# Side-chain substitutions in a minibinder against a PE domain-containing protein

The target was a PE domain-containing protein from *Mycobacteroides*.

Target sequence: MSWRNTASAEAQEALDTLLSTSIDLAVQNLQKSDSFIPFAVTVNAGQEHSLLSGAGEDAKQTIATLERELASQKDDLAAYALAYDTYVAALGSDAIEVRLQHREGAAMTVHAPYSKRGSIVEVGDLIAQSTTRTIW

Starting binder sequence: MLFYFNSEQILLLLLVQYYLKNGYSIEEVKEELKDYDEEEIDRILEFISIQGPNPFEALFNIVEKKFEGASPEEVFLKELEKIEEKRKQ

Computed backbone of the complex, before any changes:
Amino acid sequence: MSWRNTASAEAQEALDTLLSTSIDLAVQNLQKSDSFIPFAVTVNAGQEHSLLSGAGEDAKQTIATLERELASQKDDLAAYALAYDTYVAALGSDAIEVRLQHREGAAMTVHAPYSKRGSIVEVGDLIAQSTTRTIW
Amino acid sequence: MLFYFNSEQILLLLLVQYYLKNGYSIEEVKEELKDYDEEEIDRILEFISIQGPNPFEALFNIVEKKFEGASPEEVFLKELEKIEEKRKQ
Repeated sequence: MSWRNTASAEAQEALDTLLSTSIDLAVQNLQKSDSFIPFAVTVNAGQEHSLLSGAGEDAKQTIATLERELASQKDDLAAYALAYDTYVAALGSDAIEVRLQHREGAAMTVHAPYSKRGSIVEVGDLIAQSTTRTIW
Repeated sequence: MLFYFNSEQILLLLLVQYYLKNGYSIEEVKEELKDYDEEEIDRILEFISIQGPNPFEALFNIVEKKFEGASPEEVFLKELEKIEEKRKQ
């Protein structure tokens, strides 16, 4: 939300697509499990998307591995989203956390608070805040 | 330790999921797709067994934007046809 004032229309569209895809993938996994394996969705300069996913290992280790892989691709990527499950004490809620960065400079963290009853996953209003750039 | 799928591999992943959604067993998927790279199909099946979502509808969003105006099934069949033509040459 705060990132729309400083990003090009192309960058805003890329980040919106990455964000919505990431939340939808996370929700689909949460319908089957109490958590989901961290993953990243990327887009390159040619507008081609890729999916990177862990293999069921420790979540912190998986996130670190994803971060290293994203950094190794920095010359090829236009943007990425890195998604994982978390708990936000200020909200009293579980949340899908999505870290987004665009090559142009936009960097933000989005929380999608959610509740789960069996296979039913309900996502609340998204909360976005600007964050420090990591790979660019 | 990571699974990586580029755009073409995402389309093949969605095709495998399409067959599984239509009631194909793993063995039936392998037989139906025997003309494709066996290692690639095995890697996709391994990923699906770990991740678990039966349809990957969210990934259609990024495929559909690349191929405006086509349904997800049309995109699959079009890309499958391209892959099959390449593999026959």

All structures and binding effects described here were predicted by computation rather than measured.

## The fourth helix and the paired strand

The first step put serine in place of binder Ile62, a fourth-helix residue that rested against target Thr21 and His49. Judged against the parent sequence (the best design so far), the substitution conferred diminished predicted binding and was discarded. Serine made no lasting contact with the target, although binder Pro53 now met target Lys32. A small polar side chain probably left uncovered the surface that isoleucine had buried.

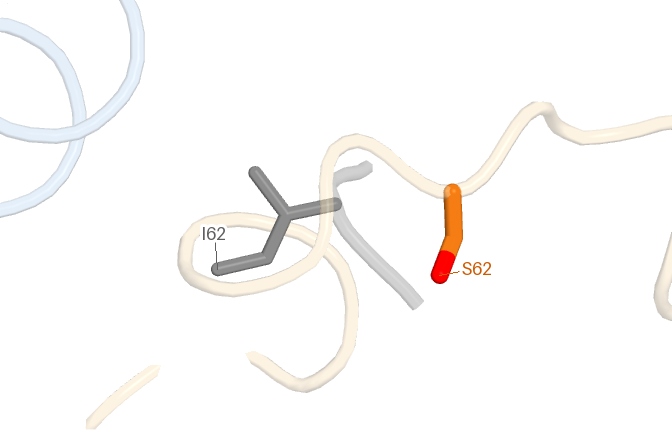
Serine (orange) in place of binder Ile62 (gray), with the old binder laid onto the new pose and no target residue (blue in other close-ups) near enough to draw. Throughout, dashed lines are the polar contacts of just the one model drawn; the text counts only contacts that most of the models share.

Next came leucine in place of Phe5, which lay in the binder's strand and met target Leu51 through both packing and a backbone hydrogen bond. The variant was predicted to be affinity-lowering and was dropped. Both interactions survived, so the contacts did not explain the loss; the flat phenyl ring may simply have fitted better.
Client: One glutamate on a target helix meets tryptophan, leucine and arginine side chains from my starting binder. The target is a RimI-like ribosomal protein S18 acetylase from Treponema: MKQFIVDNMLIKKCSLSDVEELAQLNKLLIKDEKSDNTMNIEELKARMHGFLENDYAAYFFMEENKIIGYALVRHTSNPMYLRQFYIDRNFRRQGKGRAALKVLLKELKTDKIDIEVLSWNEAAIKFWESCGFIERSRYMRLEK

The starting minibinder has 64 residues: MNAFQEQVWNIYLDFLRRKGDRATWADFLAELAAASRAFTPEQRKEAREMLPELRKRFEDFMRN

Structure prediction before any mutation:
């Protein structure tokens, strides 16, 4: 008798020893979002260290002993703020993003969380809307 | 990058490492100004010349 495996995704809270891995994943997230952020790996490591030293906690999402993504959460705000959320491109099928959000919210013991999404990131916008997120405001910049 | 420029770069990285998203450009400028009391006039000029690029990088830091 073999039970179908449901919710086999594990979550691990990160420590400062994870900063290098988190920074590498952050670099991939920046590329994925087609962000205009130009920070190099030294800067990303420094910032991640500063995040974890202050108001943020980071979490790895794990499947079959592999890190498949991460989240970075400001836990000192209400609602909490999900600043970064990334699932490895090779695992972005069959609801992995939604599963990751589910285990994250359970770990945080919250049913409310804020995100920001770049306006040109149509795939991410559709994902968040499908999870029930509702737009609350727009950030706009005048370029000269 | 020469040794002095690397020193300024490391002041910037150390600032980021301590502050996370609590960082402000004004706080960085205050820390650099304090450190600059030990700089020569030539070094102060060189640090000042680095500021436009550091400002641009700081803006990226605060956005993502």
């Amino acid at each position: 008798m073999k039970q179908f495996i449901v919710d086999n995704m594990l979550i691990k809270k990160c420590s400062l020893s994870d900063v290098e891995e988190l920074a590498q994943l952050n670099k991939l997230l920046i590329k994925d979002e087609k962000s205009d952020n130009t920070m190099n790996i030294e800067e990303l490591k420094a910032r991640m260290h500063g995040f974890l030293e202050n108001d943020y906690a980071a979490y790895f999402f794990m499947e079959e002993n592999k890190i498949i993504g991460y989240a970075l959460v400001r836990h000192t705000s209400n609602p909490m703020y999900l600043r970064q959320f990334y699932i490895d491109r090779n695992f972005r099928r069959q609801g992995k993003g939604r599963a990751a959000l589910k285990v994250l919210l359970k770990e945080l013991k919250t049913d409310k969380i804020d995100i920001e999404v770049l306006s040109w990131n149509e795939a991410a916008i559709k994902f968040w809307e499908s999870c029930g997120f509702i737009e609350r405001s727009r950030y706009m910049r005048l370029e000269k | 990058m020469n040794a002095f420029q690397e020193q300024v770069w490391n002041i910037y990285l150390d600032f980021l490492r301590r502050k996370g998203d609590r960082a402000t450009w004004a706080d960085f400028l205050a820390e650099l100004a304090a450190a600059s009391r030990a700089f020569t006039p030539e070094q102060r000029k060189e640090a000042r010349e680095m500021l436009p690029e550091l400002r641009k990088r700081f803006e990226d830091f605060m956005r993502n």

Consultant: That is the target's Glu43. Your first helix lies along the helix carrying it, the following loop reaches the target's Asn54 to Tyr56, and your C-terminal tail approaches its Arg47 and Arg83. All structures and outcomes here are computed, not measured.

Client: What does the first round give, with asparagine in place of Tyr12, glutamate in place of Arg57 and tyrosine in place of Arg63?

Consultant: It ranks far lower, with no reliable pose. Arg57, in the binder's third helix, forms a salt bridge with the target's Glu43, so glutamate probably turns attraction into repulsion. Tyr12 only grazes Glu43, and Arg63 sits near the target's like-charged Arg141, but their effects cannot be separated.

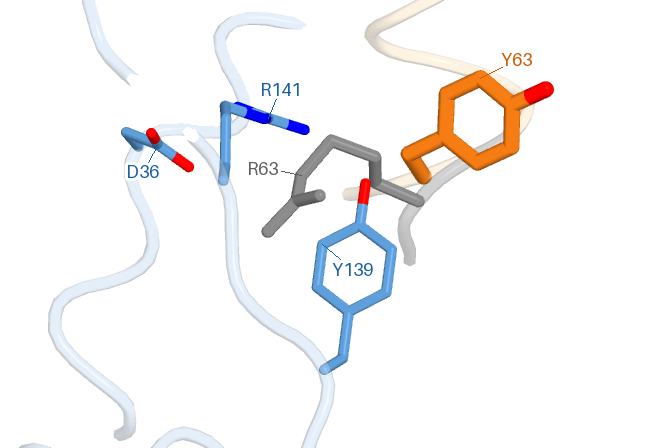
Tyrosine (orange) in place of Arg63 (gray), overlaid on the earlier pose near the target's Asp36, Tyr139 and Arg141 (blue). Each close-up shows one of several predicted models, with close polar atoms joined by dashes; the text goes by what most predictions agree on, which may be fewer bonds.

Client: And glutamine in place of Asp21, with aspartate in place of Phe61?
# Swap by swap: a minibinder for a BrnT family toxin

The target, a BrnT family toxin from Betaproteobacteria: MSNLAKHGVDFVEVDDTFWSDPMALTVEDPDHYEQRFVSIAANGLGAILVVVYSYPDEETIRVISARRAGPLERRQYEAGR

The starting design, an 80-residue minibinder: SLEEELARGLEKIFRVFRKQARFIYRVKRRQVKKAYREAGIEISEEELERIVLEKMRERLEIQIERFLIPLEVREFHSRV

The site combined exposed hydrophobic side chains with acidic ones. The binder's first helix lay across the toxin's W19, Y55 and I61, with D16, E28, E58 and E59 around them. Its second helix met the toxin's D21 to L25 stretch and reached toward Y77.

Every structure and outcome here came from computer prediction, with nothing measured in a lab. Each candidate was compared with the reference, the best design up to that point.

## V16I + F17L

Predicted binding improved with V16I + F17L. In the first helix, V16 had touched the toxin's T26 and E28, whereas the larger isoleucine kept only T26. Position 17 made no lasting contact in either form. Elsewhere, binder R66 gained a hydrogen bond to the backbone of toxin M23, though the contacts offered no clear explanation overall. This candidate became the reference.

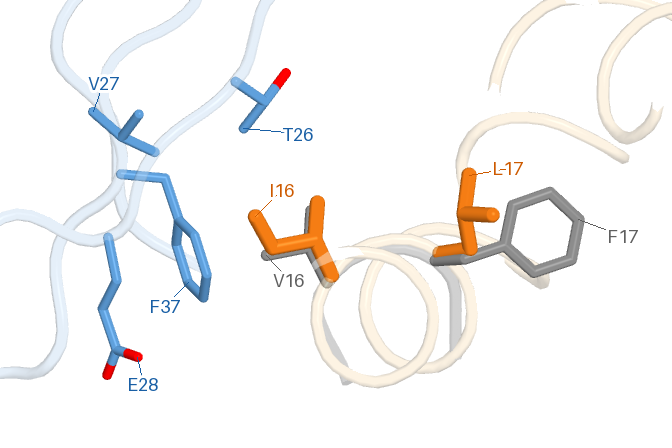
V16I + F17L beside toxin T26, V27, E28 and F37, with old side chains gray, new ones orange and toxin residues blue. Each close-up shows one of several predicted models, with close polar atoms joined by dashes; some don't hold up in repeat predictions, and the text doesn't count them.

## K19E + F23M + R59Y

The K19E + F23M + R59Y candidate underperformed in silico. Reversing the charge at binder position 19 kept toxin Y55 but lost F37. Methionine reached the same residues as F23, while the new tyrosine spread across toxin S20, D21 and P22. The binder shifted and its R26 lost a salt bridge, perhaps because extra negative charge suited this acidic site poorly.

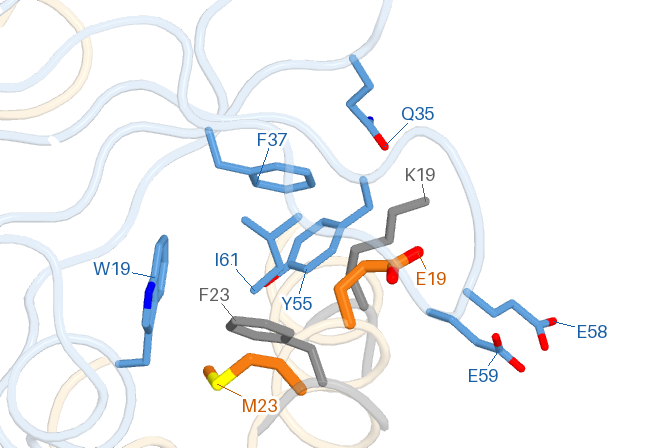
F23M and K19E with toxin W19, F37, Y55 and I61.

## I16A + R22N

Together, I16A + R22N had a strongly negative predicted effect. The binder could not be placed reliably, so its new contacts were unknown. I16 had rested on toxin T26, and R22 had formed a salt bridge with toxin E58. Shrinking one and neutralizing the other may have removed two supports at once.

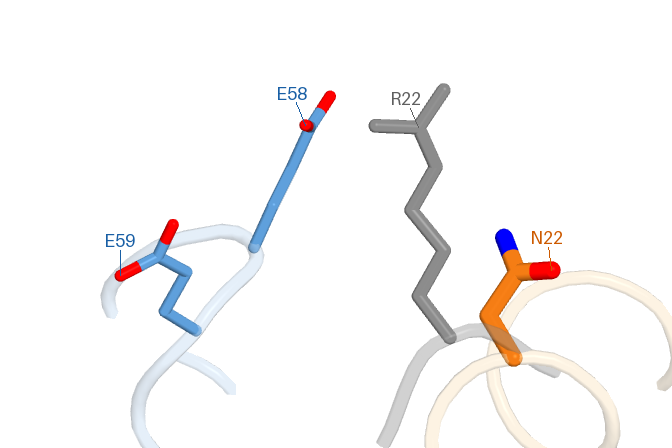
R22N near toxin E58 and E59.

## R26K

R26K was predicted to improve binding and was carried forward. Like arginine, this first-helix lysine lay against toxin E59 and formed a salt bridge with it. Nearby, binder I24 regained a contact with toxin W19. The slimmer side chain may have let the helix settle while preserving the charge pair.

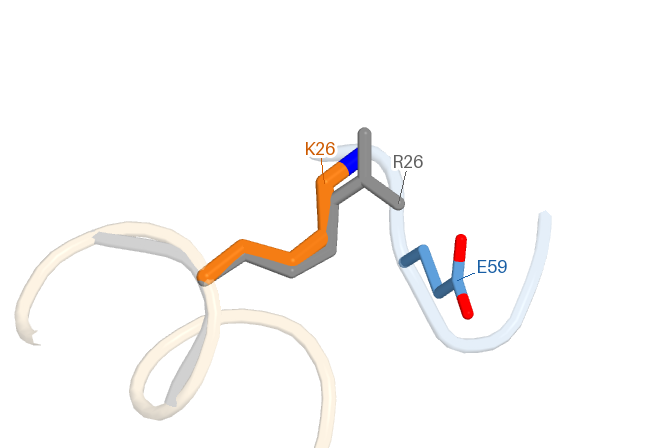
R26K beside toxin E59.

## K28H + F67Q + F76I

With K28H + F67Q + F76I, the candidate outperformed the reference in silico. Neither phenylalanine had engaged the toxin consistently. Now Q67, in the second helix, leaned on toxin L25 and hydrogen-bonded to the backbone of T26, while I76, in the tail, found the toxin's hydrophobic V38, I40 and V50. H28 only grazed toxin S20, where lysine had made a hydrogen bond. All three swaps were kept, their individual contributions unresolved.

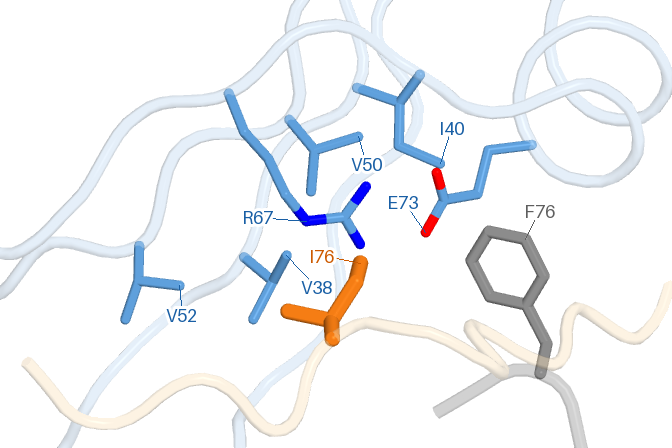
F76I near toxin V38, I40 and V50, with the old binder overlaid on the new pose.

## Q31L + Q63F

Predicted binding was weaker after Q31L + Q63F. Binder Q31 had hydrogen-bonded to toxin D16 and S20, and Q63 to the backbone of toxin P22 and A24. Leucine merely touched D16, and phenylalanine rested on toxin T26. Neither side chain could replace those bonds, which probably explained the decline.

- - - -

REQUIREMENT
From the data above, return exactly the lines from the one with "Predicted binding improved" up to and including the one with "## I16A + R22N". Pictures do not go in the copy.

EXPECTED ANSWER
Predicted binding improved with V16I + F17L. In the first helix, V16 had touched the toxin's T26 and E28, whereas the larger isoleucine kept only T26. Position 17 made no lasting contact in either form. Elsewhere, binder R66 gained a hydrogen bond to the backbone of toxin M23, though the contacts offered no clear explanation overall. This candidate became the reference.

V16I + F17L beside toxin T26, V27, E28 and F37, with old side chains gray, new ones orange and toxin residues blue. Each close-up shows one of several predicted models, with close polar atoms joined by dashes; some don't hold up in repeat predictions, and the text doesn't count them.

## K19E + F23M + R59Y

The K19E + F23M + R59Y candidate underperformed in silico. Reversing the charge at binder position 19 kept toxin Y55 but lost F37. Methionine reached the same residues as F23, while the new tyrosine spread across toxin S20, D21 and P22. The binder shifted and its R26 lost a salt bridge, perhaps because extra negative charge suited this acidic site poorly.

F23M and K19E with toxin W19, F37, Y55 and I61.

## I16A + R22N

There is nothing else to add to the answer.